Setiap disodori untuk 'membicarakan karya seorang sastrawan', saya selalu merasa 'berat'. Saya lebih menyukai sebuah karya sebagai santapan untuk 'kenimatan rohani' saja. Tanpa harus menilainya secara rasional-metodologi, untuk memberikan kesimpulan mengenai 'baik' atau 'kurang baik'nya karya tersebut, dan lain-lain.
Saya hanya penikmat tradisonal karya sastra. Sastra salah satunya, dapat menjadi sumber untuk mencari 'kebahagiaan jiwa primordial'.Â
Ketika ketua IPMI menyodorkan "Mengejar Tapak Allah -- Siluet Cinta" karya Syahriar Tato, untuk dibaca dan 'dibincangkan', saya terpaku pada dua kata pada judul itu: Â ALLAH dan Cinta.
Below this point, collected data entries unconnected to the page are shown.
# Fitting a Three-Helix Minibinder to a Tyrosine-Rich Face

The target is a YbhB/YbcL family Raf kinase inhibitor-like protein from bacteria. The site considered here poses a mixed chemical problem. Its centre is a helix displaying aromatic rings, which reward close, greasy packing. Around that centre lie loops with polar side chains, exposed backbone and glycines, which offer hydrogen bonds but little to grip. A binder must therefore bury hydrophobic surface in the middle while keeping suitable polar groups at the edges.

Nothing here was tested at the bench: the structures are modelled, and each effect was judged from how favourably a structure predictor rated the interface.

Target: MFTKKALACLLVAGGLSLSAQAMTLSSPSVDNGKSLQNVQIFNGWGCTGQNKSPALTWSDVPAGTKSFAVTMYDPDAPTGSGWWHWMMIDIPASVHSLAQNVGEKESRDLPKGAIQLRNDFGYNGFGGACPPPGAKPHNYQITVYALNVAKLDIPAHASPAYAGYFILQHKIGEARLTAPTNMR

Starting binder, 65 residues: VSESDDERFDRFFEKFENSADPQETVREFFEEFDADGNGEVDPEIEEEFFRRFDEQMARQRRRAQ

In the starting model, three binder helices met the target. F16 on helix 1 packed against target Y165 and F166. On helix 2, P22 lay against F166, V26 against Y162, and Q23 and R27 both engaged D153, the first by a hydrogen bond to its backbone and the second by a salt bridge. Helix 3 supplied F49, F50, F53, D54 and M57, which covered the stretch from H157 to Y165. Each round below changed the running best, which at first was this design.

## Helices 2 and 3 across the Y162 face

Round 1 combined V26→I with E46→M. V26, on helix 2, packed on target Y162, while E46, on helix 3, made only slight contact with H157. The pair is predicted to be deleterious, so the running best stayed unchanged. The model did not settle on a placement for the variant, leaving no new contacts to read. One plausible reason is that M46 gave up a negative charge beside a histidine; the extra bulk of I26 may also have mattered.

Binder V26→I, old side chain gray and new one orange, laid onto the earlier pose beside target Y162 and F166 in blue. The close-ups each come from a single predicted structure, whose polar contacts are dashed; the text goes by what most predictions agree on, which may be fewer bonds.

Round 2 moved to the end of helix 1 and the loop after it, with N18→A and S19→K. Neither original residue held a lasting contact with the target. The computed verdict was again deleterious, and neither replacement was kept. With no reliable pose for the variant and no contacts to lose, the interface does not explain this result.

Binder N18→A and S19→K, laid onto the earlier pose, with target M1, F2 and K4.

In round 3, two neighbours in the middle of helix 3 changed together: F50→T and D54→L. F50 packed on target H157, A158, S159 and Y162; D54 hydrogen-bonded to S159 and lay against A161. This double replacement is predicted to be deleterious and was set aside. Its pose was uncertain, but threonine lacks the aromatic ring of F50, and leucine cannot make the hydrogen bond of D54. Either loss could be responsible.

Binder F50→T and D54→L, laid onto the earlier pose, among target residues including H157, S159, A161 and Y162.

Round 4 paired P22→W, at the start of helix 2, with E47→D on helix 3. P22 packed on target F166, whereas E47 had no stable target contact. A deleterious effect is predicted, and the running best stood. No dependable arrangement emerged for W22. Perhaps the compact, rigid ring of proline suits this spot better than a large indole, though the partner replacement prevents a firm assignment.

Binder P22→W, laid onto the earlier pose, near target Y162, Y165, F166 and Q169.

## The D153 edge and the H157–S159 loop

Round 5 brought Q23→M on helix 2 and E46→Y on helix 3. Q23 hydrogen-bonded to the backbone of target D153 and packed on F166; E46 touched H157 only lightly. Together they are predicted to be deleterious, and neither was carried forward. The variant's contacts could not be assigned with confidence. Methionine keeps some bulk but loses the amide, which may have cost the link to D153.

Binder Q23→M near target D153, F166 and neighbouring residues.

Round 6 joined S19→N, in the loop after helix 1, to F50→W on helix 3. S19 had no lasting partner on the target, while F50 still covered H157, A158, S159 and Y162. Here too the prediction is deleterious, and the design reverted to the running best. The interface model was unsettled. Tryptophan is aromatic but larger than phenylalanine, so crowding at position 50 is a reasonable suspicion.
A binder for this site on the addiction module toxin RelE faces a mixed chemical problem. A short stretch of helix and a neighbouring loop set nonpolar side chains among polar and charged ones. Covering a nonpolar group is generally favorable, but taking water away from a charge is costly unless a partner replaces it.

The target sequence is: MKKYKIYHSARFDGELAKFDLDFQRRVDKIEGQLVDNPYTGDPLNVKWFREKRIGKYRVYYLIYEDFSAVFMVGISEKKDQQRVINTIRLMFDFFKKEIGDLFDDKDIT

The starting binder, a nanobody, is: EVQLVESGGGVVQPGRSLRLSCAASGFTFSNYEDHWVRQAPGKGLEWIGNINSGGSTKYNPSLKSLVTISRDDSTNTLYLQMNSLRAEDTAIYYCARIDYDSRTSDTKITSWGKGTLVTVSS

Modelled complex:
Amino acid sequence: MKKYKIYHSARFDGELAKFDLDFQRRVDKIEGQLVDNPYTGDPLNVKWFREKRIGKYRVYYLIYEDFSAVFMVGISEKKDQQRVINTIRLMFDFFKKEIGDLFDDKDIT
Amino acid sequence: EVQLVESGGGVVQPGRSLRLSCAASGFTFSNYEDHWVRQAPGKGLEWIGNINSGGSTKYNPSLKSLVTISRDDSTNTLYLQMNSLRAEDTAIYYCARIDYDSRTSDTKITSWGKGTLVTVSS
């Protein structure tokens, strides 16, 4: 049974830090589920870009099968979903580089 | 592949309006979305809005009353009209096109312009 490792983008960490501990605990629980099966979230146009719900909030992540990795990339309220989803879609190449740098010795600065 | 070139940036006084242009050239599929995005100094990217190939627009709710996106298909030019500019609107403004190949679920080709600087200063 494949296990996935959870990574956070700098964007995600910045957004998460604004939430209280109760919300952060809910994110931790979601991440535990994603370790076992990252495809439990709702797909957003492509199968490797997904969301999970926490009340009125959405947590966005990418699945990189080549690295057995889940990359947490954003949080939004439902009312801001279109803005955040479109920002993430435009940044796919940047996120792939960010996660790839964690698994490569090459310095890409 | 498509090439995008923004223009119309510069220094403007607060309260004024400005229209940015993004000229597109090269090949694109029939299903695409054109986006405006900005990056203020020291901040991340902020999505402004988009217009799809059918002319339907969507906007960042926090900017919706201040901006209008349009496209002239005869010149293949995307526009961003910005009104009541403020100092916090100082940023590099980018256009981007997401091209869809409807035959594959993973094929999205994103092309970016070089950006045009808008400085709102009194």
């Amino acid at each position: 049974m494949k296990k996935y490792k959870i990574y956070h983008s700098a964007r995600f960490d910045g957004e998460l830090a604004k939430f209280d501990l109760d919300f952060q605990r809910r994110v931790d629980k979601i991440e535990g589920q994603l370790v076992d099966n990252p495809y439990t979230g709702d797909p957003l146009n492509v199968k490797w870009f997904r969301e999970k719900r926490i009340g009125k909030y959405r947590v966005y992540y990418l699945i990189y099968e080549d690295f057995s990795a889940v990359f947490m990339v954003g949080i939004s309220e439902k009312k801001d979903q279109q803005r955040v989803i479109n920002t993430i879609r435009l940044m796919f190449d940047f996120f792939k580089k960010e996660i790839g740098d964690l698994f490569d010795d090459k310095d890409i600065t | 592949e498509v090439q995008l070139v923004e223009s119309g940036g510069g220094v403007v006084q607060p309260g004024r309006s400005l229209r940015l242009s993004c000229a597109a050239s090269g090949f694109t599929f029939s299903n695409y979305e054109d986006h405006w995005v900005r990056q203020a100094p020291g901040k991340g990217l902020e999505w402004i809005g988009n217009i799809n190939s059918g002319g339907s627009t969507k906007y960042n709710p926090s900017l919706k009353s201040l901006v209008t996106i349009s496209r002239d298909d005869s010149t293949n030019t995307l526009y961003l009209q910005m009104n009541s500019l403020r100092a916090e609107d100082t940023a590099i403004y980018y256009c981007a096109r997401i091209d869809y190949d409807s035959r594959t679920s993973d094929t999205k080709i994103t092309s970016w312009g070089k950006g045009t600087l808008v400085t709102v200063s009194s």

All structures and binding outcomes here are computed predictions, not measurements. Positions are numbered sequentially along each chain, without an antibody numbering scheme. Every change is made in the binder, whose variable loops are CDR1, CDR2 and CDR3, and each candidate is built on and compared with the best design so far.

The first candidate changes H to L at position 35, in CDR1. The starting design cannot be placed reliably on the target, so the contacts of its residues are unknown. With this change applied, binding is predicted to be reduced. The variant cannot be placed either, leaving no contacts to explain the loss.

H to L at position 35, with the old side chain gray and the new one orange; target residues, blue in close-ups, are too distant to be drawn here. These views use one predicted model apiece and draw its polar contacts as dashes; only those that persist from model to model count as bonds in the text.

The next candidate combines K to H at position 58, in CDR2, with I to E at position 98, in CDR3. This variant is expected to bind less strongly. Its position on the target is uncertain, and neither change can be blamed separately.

Tapi hatiku jatuh kepada, puisi-puisi yang di beri judul "Mengejar Tapak Allah".
Lalu pikiran saya bertanya: apakah ini puisi-puisi sufistik atau religius? Dan terbayang olehku, seketika masthnawi dan rubaiyat-nya Syekh Jalalunddin Rumi, yang sering dikomentari sebagai 'samudera kebijaksanaan yang tiada bertepi'. Diwan --nya Al-Hallaj, atau puisi-puisi cintanya Rhabiatul al-Adawiyah. Atau dalam sastra sufi melayu, Hamzah Fansuri, dll.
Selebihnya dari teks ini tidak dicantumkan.